[Entries taken from a collection]
* * * *
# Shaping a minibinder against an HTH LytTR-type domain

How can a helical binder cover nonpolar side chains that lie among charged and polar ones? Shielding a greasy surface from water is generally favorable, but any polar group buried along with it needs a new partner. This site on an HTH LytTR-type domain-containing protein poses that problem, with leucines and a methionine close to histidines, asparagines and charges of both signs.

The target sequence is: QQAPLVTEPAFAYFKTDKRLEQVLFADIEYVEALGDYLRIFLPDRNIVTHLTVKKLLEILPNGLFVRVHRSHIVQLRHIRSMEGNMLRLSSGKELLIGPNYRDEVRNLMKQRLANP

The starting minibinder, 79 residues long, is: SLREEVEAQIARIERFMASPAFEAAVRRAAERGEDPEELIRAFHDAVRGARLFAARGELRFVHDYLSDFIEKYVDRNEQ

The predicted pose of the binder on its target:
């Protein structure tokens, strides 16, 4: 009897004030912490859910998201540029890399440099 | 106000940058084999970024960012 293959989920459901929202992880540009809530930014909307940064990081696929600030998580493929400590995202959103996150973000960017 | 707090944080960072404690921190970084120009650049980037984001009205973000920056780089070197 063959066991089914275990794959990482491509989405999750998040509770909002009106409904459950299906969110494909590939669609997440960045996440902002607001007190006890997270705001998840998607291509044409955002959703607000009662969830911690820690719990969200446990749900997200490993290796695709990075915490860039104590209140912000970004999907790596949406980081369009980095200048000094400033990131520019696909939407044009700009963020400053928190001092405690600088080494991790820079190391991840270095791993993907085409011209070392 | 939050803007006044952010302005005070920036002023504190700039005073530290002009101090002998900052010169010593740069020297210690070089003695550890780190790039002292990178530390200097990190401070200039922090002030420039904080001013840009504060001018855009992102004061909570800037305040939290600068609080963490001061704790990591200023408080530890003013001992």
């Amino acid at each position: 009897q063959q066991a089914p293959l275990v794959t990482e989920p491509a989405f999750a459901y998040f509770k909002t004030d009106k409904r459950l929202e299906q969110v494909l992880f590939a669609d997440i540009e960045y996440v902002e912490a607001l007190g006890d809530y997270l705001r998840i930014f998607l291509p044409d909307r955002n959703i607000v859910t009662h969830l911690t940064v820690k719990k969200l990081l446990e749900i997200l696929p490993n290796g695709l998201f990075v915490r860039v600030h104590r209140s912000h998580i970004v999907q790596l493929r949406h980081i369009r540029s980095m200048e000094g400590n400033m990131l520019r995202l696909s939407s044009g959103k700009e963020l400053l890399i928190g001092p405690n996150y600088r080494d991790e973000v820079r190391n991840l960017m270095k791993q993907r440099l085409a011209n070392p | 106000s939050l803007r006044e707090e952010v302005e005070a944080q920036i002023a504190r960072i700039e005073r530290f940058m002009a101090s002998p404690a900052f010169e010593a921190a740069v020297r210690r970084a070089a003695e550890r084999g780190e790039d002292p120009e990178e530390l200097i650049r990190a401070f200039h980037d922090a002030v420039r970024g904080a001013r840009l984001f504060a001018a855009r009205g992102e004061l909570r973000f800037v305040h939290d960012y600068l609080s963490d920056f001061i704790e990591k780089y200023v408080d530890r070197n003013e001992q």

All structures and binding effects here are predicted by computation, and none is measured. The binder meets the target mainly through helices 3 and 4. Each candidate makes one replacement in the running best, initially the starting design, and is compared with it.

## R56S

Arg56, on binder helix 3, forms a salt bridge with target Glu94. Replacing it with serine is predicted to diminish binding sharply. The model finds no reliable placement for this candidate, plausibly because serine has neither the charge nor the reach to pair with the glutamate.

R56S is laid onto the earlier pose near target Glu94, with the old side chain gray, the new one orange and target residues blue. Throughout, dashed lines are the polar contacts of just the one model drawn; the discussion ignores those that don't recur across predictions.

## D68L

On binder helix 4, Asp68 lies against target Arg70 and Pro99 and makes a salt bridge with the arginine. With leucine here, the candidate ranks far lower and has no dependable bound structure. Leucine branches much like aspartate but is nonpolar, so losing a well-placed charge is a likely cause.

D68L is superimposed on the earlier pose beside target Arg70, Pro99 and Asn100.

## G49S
* * * *
- **Instructions for the task**:
Write out every line from the data above that includes "candidate".

- **Written solution**:
All structures and binding effects here are predicted by computation, and none is measured. The binder meets the target mainly through helices 3 and 4. Each candidate makes one replacement in the running best, initially the starting design, and is compared with it.
Arg56, on binder helix 3, forms a salt bridge with target Glu94. Replacing it with serine is predicted to diminish binding sharply. The model finds no reliable placement for this candidate, plausibly because serine has neither the charge nor the reach to pair with the glutamate.
On binder helix 4, Asp68 lies against target Arg70 and Pro99 and makes a salt bridge with the arginine. With leucine here, the candidate ranks far lower and has no dependable bound structure. Leucine branches much like aspartate but is nonpolar, so losing a well-placed charge is a likely cause.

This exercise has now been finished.